* **WHAT YOU WILL DO**:
The entries follow. Please return all of them exactly.
◇ ◇ ◇
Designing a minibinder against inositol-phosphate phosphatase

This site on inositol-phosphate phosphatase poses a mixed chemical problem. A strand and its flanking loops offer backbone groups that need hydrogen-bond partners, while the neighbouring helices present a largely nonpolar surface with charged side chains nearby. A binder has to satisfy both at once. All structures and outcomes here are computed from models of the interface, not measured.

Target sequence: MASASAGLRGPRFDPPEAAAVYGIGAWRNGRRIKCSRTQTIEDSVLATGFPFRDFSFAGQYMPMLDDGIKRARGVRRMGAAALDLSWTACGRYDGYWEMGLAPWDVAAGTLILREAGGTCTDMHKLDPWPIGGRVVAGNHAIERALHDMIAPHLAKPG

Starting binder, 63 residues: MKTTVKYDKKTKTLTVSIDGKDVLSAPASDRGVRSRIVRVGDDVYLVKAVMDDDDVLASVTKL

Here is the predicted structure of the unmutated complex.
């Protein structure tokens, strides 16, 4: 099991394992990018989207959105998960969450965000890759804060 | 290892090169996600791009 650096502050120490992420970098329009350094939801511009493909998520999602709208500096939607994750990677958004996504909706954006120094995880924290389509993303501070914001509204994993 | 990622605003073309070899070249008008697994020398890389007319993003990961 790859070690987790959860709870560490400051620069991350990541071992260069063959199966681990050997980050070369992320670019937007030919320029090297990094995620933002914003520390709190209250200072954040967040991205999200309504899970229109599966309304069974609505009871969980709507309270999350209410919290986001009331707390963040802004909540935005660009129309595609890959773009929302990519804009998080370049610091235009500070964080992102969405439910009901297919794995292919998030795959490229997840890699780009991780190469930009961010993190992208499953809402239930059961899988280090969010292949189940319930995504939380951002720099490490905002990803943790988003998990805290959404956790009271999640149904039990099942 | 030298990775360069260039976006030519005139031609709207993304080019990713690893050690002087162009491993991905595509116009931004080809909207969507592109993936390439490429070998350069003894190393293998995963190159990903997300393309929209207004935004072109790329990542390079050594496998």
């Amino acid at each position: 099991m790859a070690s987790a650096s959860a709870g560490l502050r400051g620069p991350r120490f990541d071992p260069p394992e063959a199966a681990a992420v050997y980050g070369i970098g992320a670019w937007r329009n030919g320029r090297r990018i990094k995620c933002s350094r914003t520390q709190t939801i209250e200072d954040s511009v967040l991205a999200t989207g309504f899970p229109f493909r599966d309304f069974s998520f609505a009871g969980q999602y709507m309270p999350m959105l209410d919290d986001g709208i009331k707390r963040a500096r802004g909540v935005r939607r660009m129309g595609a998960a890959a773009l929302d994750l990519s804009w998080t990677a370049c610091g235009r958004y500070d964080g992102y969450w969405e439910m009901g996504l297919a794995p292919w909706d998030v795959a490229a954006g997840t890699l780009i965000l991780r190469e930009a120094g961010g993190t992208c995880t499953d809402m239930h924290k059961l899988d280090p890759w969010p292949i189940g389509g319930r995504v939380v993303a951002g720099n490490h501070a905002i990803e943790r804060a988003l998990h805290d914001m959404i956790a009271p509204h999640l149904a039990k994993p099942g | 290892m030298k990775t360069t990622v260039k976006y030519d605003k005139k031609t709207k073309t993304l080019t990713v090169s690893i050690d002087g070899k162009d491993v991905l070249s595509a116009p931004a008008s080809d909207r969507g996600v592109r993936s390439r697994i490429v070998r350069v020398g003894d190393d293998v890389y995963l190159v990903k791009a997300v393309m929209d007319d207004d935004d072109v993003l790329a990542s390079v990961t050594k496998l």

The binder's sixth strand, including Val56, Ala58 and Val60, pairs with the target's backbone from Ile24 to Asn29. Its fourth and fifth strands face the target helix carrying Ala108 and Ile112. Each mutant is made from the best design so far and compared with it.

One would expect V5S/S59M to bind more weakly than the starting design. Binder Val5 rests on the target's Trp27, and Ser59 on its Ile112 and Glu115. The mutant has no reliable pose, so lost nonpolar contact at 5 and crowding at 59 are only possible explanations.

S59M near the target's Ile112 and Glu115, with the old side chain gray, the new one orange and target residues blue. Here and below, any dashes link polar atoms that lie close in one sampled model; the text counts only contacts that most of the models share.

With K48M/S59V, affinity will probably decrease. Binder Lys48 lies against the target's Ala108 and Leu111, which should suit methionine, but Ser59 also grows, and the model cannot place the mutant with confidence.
◇ ◇ ◇
* **RESPONSE AREA**:
Designing a minibinder against inositol-phosphate phosphatase

This site on inositol-phosphate phosphatase poses a mixed chemical problem. A strand and its flanking loops offer backbone groups that need hydrogen-bond partners, while the neighbouring helices present a largely nonpolar surface with charged side chains nearby. A binder has to satisfy both at once. All structures and outcomes here are computed from models of the interface, not measured.

Target sequence: MASASAGLRGPRFDPPEAAAVYGIGAWRNGRRIKCSRTQTIEDSVLATGFPFRDFSFAGQYMPMLDDGIKRARGVRRMGAAALDLSWTACGRYDGYWEMGLAPWDVAAGTLILREAGGTCTDMHKLDPWPIGGRVVAGNHAIERALHDMIAPHLAKPG

Starting binder, 63 residues: MKTTVKYDKKTKTLTVSIDGKDVLSAPASDRGVRSRIVRVGDDVYLVKAVMDDDDVLASVTKL

Here is the predicted structure of the unmutated complex.
């Protein structure tokens, strides 16, 4: 099991394992990018989207959105998960969450965000890759804060 | 290892090169996600791009 650096502050120490992420970098329009350094939801511009493909998520999602709208500096939607994750990677958004996504909706954006120094995880924290389509993303501070914001509204994993 | 990622605003073309070899070249008008697994020398890389007319993003990961 790859070690987790959860709870560490400051620069991350990541071992260069063959199966681990050997980050070369992320670019937007030919320029090297990094995620933002914003520390709190209250200072954040967040991205999200309504899970229109599966309304069974609505009871969980709507309270999350209410919290986001009331707390963040802004909540935005660009129309595609890959773009929302990519804009998080370049610091235009500070964080992102969405439910009901297919794995292919998030795959490229997840890699780009991780190469930009961010993190992208499953809402239930059961899988280090969010292949189940319930995504939380951002720099490490905002990803943790988003998990805290959404956790009271999640149904039990099942 | 030298990775360069260039976006030519005139031609709207993304080019990713690893050690002087162009491993991905595509116009931004080809909207969507592109993936390439490429070998350069003894190393293998995963190159990903997300393309929209207004935004072109790329990542390079050594496998």
């Amino acid at each position: 099991m790859a070690s987790a650096s959860a709870g560490l502050r400051g620069p991350r120490f990541d071992p260069p394992e063959a199966a681990a992420v050997y980050g070369i970098g992320a670019w937007r329009n030919g320029r090297r990018i990094k995620c933002s350094r914003t520390q709190t939801i209250e200072d954040s511009v967040l991205a999200t989207g309504f899970p229109f493909r599966d309304f069974s998520f609505a009871g969980q999602y709507m309270p999350m959105l209410d919290d986001g709208i009331k707390r963040a500096r802004g909540v935005r939607r660009m129309g595609a998960a890959a773009l929302d994750l990519s804009w998080t990677a370049c610091g235009r958004y500070d964080g992102y969450w969405e439910m009901g996504l297919a794995p292919w909706d998030v795959a490229a954006g997840t890699l780009i965000l991780r190469e930009a120094g961010g993190t992208c995880t499953d809402m239930h924290k059961l899988d280090p890759w969010p292949i189940g389509g319930r995504v939380v993303a951002g720099n490490h501070a905002i990803e943790r804060a988003l998990h805290d914001m959404i956790a009271p509204h999640l149904a039990k994993p099942g | 290892m030298k990775t360069t990622v260039k976006y030519d605003k005139k031609t709207k073309t993304l080019t990713v090169s690893i050690d002087g070899k162009d491993v991905l070249s595509a116009p931004a008008s080809d909207r969507g996600v592109r993936s390439r697994i490429v070998r350069v020398g003894d190393d293998v890389y995963l190159v990903k791009a997300v393309m929209d007319d207004d935004d072109v993003l790329a990542s390079v990961t050594k496998l």

The binder's sixth strand, including Val56, Ala58 and Val60, pairs with the target's backbone from Ile24 to Asn29. Its fourth and fifth strands face the target helix carrying Ala108 and Ile112. Each mutant is made from the best design so far and compared with it.

One would expect V5S/S59M to bind more weakly than the starting design. Binder Val5 rests on the target's Trp27, and Ser59 on its Ile112 and Glu115. The mutant has no reliable pose, so lost nonpolar contact at 5 and crowding at 59 are only possible explanations.

S59M near the target's Ile112 and Glu115, with the old side chain gray, the new one orange and target residues blue. Here and below, any dashes link polar atoms that lie close in one sampled model; the text counts only contacts that most of the models share.

With K48M/S59V, affinity will probably decrease. Binder Lys48 lies against the target's Ala108 and Leu111, which should suit methionine, but Ser59 also grows, and the model cannot place the mutant with confidence.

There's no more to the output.